I read with interest the article by Minamino et al. [1]. I would like to clarify some of the significant findings and suggest re-analysis needed to validate their core conclusion.

Authors have concluded that urinary Na/K ratio is an independent indicator associated with current RA disease activity.

First, physiologically, with regard to dietary sodium intake, it is worth to remind that some people are more sodium-responsive [2]. In a recent study in Japanese evacuees after the Great East Japan Earthquake investigating salt intake and risk of disaster hypertension, “there was an interaction between estimated sodium intake and disaster hypertension according to the presence or absence of high risk of salt-sensitive hypertension in the group without prevalent hypertension (P=0.03)”. Considering that participants in the study of Minamino et al. [1] were enrolled from a cohort database (KURAMA) in a non-random manner, this raises a concern whether subpopulations existed in their study population (e.g., sodium-responsive subjects) in which adaptation to sodium-induced hypercalciuria [3] or sodium-induced hypokalemia [4] could be compromised.

With regard to hypertension, it is known that in sodium-responsive individuals, KCl prevents the rise in blood pressure induced by dietary salt; however, with a low sodium intake, no significant effect on blood pressure is seen. It is also known that potassium itself reduces the rise in blood pressure caused by sodium chloride intake and reduces the increased sympathetic postural response which is seen in people on low-sodium diets [3].

Minamino et al. [1] have estimated daily salt intake using Tanaka’s formula; however, there was no report on dietary potassium intake or an estimation of K intake.
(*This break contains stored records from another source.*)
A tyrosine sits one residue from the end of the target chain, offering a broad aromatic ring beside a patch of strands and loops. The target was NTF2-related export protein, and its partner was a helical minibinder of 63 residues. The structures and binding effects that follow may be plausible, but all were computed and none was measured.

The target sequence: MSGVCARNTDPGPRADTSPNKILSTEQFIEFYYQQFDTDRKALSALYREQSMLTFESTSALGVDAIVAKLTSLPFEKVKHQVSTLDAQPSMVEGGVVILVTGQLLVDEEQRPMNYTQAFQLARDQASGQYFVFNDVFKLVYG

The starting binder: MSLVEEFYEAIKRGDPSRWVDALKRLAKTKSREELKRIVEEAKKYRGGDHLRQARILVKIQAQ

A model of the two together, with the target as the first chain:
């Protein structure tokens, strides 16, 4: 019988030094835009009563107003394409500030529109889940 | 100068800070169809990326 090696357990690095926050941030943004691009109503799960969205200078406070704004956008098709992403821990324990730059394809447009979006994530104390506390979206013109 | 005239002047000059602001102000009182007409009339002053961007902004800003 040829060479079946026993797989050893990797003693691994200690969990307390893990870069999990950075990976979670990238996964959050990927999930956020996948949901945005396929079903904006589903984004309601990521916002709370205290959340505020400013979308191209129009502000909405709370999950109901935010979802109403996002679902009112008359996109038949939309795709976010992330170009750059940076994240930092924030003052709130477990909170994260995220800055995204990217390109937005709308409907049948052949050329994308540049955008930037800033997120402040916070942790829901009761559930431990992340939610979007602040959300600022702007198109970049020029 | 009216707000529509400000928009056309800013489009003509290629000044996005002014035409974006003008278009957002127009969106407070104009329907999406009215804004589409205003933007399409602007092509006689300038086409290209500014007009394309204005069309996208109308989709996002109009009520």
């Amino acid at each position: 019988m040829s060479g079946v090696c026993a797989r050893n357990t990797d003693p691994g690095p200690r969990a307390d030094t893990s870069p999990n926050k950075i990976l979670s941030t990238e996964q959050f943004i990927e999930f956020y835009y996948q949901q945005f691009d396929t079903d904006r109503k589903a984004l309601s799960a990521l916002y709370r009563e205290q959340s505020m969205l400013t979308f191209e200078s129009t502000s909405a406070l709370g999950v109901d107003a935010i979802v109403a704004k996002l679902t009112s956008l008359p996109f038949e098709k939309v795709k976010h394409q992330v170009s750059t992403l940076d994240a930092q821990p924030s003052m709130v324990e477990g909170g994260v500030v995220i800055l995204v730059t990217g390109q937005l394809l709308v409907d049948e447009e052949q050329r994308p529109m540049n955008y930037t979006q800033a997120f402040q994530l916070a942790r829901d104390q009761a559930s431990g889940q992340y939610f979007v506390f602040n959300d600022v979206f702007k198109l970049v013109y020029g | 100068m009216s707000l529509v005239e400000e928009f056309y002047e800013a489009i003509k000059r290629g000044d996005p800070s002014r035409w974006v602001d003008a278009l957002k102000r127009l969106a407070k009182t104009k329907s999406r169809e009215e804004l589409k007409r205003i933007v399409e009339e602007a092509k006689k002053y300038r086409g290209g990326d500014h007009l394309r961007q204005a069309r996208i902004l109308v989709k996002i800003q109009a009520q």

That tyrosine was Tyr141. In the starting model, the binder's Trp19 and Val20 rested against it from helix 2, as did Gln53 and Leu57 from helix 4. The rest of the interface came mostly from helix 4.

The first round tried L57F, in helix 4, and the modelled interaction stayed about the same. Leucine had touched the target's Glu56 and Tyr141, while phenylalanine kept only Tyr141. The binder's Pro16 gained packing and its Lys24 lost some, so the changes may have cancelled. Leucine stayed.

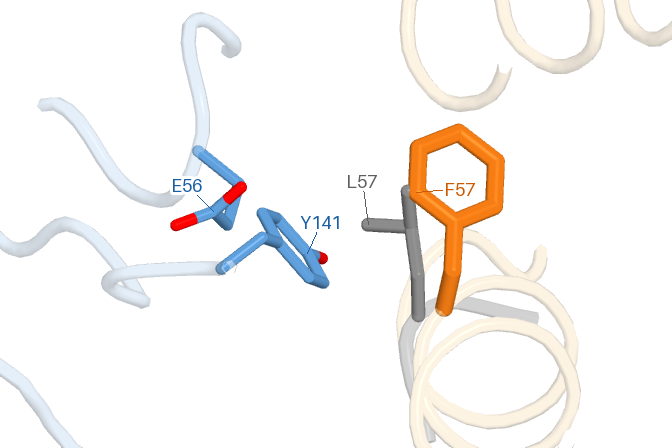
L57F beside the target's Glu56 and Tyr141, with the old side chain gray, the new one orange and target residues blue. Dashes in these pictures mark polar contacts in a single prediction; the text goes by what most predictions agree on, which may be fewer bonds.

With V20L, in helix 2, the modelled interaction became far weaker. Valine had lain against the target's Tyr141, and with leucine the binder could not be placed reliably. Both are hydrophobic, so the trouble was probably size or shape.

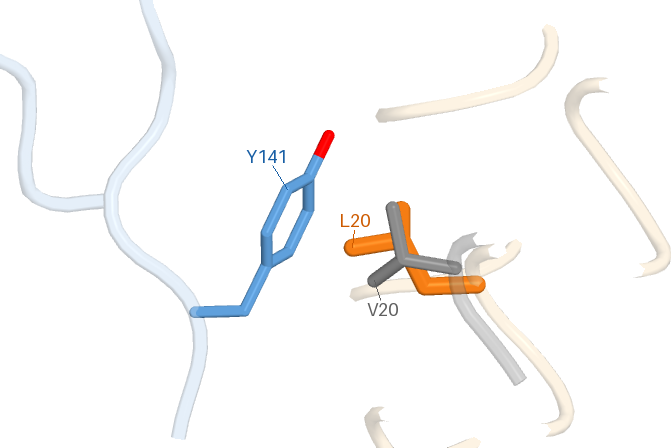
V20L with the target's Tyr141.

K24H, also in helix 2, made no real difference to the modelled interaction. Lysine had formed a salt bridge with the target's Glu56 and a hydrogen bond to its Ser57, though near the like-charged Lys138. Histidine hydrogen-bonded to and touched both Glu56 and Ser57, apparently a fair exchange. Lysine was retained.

Urinary potassium was initially suggested to be reliable for use as a recovery biomarker in dietary studies [5]; however, precautions should be taken into account, as these findings are not replicated in an outpatient setting. Furthermore, in subsequent replication study [6], researchers concluded that due to measurement error in one or both estimates from dietary and urine measures, correlations between dietary and urinary sodium or potassium is very low [6]. In Japanese population, this may be even more pronounced because of significant difference in terms of dietary sodium and potassium intake among people [7].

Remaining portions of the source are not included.